Sony is reportedly considering jointly building a chip factory in Japan.
Reuters reported on a Nikkei story that claims Sony and Taiwan's TSMC, the world's largest contract chipmaker, are discussing a partnership to build a chip factory in Japan, with the government apparently up for paying some of the investment of about 800bn yen (£5.24bn).
The plant would pump out semiconductors for automobiles, camera image sensors and other products hit by the global chip shortage, and would be up and running by 2024, Nikkei said.
Apparently TSMC is worried about the concentration of chipmaking capability in Taiwan under the shadow of China.
Production of video game consoles has been hit by the global chip shortage, with Sony, Microsoft and Nintendo affected.
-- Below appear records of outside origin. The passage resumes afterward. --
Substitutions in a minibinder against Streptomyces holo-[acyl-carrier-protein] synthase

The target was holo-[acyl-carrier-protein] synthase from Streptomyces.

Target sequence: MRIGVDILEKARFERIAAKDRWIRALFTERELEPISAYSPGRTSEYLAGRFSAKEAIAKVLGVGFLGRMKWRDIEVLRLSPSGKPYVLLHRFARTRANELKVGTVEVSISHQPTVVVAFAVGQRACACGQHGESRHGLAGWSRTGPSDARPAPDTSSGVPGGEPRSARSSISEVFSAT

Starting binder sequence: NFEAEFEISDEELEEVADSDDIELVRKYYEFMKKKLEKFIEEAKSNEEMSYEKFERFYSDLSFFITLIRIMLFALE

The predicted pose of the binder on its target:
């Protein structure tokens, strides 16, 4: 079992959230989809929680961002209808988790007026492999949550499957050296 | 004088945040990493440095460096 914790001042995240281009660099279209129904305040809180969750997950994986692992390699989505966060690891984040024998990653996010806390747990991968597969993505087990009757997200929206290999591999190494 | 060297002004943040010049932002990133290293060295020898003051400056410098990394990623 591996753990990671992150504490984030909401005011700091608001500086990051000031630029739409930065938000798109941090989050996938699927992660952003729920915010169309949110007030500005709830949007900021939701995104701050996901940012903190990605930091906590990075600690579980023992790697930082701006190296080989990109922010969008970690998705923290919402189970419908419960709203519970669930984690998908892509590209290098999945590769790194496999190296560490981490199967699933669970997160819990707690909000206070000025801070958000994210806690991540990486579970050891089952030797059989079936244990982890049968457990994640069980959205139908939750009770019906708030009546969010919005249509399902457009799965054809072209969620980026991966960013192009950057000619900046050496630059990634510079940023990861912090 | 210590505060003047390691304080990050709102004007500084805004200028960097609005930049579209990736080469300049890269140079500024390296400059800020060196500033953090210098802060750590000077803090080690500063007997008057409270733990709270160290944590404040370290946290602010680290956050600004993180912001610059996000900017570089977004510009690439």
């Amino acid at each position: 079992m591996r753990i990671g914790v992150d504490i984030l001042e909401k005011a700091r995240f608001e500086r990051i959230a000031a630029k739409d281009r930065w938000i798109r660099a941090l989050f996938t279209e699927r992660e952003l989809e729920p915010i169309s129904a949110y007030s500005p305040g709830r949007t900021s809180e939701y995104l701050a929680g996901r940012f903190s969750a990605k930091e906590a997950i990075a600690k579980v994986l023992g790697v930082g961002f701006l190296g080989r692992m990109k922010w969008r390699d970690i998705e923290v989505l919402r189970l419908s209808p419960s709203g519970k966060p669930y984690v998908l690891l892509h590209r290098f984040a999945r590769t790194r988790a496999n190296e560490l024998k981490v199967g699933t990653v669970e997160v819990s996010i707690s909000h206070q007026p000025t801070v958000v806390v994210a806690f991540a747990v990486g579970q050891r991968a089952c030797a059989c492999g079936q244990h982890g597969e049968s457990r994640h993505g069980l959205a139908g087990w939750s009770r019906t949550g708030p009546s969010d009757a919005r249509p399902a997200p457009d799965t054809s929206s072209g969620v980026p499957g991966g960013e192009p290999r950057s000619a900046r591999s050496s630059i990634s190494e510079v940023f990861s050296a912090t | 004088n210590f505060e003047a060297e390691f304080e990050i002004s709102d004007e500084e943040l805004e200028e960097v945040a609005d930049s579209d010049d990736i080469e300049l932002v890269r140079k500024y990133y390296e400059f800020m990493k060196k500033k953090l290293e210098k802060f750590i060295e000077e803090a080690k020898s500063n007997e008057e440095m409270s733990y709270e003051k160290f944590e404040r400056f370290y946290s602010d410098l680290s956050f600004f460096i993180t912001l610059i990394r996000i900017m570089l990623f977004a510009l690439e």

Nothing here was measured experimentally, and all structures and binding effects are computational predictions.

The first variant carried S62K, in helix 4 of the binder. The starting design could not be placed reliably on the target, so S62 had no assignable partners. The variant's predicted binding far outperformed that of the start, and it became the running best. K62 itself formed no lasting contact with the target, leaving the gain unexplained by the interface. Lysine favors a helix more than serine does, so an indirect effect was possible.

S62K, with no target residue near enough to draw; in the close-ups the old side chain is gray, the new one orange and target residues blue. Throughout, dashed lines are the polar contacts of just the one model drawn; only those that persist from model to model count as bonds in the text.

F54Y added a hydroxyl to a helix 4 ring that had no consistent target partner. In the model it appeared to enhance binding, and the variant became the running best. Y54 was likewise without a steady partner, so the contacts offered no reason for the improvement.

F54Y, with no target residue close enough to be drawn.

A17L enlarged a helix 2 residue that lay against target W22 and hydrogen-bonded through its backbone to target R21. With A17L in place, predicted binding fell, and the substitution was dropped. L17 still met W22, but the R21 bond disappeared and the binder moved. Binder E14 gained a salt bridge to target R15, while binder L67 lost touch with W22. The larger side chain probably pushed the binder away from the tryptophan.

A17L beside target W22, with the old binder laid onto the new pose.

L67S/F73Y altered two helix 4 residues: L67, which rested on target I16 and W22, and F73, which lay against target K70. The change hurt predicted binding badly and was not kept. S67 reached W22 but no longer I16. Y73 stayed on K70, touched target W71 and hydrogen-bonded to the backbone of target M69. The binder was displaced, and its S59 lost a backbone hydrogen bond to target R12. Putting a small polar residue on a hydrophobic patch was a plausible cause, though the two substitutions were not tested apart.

The manufacture of graphics cards has also been hampered.
Last week, Xbox boss Phil Spencer told The Wrap that console shortages would continue into 2022 - although a shortage of chips wasn't the only issue hindering the availability of the Xbox Series X and S.
Last month, chip maker Toshiba told Bloomberg (paywall) the supply of chips would remain "very tight" until at least September next year - and potentially until 2023.
In July, Sony Interactive Entertainment CEO Jim Ryan told Reuters it would be "some time" before the company is able to meet demand for the PlayStation 5, admitting the chip shortage "is definitely a challenge that we are all navigating".
Despite this, PS5 is the fastest-selling PlayStation ever globally, with 10m sold.